Начало освоению п-ова Камчатки положили походы Луки Морозко в 1695—1696 гг. и В. Атласова в 1696—1699 гг. (Белов, 1957, стр. 101). История проникновения русских на Камчатку изобилует драматическими эпизодами борьбы казаков с камчадалами и коряками, а также столкновениями среди самих казаков (Сгибнев, 1869в).
В. Атласов в своих «скасках» отметил (Оглоблин, 1891а, стр. 16), что к р. Бобровой на восточном берегу Камчатки приходят «по вся годы бусы» (небольшие корабли). Таким образом, им было установлено, что эта страна с востока омывается морем и является полуостровом.
Первые изображения северо-востока Азии, в частности Камчатки, были, конечно, очень приблизительными. О них дают представление четыре чертежа из «Служебной чертежной книги» С. У. Ремезова, описанной A. И. Андреевым (1939г).

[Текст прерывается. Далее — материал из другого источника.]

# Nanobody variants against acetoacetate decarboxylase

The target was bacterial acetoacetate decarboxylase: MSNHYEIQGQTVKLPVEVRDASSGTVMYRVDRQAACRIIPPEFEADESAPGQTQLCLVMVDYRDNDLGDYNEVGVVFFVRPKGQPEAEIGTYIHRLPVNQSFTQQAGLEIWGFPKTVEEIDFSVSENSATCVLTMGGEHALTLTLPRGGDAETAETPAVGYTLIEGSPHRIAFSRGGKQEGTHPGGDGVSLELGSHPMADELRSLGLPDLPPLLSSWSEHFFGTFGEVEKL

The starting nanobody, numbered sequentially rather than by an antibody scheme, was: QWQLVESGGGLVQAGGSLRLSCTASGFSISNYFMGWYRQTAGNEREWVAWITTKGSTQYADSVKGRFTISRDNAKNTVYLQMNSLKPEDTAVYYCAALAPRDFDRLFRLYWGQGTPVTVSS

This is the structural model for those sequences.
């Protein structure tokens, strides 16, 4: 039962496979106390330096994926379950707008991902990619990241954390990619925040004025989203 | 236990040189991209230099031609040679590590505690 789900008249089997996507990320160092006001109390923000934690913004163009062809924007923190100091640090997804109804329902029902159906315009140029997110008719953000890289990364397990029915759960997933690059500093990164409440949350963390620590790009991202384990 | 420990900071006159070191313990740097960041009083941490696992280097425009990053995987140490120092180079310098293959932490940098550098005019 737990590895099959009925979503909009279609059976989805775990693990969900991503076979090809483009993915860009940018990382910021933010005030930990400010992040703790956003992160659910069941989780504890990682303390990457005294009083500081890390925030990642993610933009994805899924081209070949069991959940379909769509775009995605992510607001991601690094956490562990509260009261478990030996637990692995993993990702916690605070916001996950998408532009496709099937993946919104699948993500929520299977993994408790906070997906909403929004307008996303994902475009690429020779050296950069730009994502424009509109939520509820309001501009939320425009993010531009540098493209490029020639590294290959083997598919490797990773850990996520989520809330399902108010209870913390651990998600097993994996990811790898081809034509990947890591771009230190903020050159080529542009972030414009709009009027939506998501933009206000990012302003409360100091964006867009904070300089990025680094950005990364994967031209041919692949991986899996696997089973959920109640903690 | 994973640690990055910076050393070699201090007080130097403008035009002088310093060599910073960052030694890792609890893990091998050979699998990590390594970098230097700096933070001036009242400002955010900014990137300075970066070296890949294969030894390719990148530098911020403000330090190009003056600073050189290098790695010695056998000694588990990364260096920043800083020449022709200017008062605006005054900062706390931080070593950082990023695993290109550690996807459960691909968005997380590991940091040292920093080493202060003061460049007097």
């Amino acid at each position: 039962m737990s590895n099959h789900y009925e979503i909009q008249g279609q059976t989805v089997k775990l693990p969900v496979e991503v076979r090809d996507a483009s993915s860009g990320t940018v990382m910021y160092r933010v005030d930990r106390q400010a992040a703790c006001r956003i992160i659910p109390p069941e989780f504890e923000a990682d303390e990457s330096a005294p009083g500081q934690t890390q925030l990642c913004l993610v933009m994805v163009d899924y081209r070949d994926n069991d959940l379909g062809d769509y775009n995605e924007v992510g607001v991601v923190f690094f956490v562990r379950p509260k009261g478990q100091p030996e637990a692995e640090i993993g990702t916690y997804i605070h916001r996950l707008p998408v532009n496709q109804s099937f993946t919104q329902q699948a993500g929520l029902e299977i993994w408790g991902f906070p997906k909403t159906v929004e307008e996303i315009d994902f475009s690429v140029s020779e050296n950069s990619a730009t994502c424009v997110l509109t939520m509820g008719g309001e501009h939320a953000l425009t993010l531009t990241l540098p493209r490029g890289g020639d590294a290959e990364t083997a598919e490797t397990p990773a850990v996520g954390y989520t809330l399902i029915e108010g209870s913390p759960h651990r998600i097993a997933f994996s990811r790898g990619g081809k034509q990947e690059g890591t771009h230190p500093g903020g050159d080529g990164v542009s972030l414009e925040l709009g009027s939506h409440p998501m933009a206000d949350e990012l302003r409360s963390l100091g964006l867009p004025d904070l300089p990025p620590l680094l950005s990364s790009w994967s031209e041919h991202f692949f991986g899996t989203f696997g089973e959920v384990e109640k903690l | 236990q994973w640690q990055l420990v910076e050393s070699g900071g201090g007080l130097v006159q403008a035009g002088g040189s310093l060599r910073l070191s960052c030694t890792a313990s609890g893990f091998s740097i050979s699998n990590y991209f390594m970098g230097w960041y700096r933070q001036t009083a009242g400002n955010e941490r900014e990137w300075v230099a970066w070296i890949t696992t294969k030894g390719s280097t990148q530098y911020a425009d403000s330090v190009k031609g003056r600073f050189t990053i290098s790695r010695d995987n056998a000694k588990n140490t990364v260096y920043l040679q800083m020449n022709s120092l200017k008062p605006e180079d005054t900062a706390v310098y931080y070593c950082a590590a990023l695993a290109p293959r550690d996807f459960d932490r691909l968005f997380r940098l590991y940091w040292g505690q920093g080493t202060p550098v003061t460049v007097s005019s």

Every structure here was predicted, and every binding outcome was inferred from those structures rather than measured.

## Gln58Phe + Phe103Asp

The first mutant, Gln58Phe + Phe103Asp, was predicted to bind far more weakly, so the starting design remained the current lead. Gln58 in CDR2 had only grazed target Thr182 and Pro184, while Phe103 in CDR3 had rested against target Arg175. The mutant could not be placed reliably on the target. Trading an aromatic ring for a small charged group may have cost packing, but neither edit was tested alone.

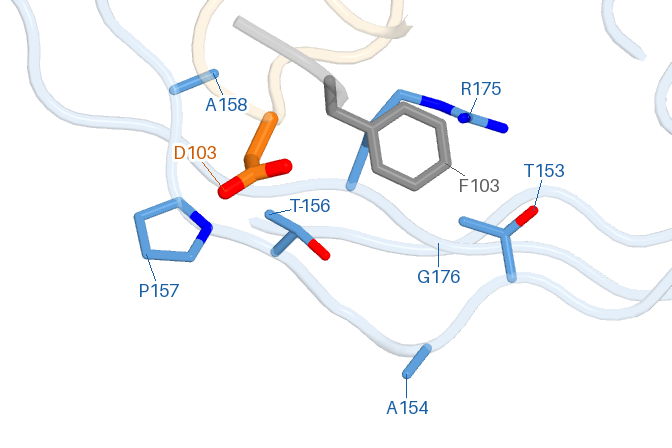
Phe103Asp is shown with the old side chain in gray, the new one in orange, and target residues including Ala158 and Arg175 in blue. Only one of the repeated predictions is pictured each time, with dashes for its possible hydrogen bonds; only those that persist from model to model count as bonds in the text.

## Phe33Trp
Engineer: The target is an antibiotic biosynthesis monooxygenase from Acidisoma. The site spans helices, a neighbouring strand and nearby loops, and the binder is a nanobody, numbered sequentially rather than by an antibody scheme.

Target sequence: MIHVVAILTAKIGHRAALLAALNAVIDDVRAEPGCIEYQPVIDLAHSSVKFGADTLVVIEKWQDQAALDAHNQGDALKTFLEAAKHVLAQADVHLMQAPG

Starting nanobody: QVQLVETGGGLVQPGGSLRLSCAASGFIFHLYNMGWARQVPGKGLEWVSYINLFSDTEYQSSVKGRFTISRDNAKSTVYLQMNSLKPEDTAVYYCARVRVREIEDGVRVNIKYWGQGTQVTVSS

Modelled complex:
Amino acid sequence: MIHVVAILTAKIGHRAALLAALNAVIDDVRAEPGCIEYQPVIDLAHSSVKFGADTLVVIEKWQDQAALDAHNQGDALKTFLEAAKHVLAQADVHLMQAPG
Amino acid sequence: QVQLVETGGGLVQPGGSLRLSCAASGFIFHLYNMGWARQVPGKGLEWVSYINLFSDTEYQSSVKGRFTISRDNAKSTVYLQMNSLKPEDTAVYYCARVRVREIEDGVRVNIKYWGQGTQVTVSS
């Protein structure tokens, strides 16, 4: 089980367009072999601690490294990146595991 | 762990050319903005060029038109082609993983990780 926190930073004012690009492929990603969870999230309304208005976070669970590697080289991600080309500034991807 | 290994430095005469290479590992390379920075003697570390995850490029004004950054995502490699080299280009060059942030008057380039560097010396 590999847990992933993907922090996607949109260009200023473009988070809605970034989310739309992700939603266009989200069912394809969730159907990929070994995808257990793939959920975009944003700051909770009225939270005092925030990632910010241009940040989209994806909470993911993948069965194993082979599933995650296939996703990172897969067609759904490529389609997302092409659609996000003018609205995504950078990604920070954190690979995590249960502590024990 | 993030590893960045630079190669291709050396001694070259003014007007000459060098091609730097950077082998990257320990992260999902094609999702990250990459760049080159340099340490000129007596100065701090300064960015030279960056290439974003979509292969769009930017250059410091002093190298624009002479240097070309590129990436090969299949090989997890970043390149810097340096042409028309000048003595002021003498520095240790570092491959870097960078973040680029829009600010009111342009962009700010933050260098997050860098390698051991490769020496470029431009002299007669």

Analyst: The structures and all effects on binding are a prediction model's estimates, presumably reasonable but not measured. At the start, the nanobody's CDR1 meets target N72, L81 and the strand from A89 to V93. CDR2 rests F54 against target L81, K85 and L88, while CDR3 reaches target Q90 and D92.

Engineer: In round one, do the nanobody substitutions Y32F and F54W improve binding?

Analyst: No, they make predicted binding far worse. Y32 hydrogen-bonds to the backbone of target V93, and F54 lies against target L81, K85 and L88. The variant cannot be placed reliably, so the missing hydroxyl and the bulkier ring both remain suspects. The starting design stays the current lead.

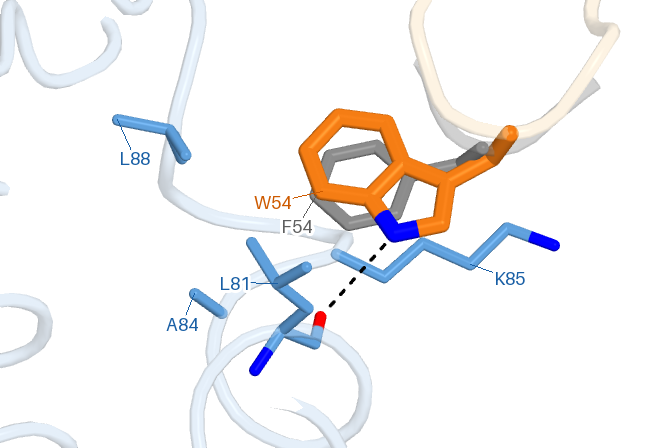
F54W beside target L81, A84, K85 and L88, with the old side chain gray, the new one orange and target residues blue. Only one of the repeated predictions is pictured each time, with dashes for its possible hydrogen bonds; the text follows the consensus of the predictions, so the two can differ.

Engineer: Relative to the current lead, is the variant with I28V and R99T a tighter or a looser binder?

На чертеже, относящемся, вероятно, к концу XVII в. (Андреев, 1939в, стр. 310), сохранились прямые отголоски похода B. Атласова в виде надписи: «Река Боровая, не доходили за 3 дня», которая повторяет слова его «скаски». На остальных чертежах изображение территории этого полуострова, имеющее неправильные очертания, постепенно заполняется более или менее верным содержанием. Одновременно на них появляются схематичные изображения некоторых Курильских и Японских островов. На этих чертежах на северном берегу Азиатского материка, к западу от Чукотского п-ова показан мыс или с надписью «нос непроходимой», или уходящий за рамку чертежа. Этот протянутый далеко к северу нос, вероятно, и послужил прототипом несуществующего Шелагского или Чукотского носа, долго наносившегося на карты XVIII в.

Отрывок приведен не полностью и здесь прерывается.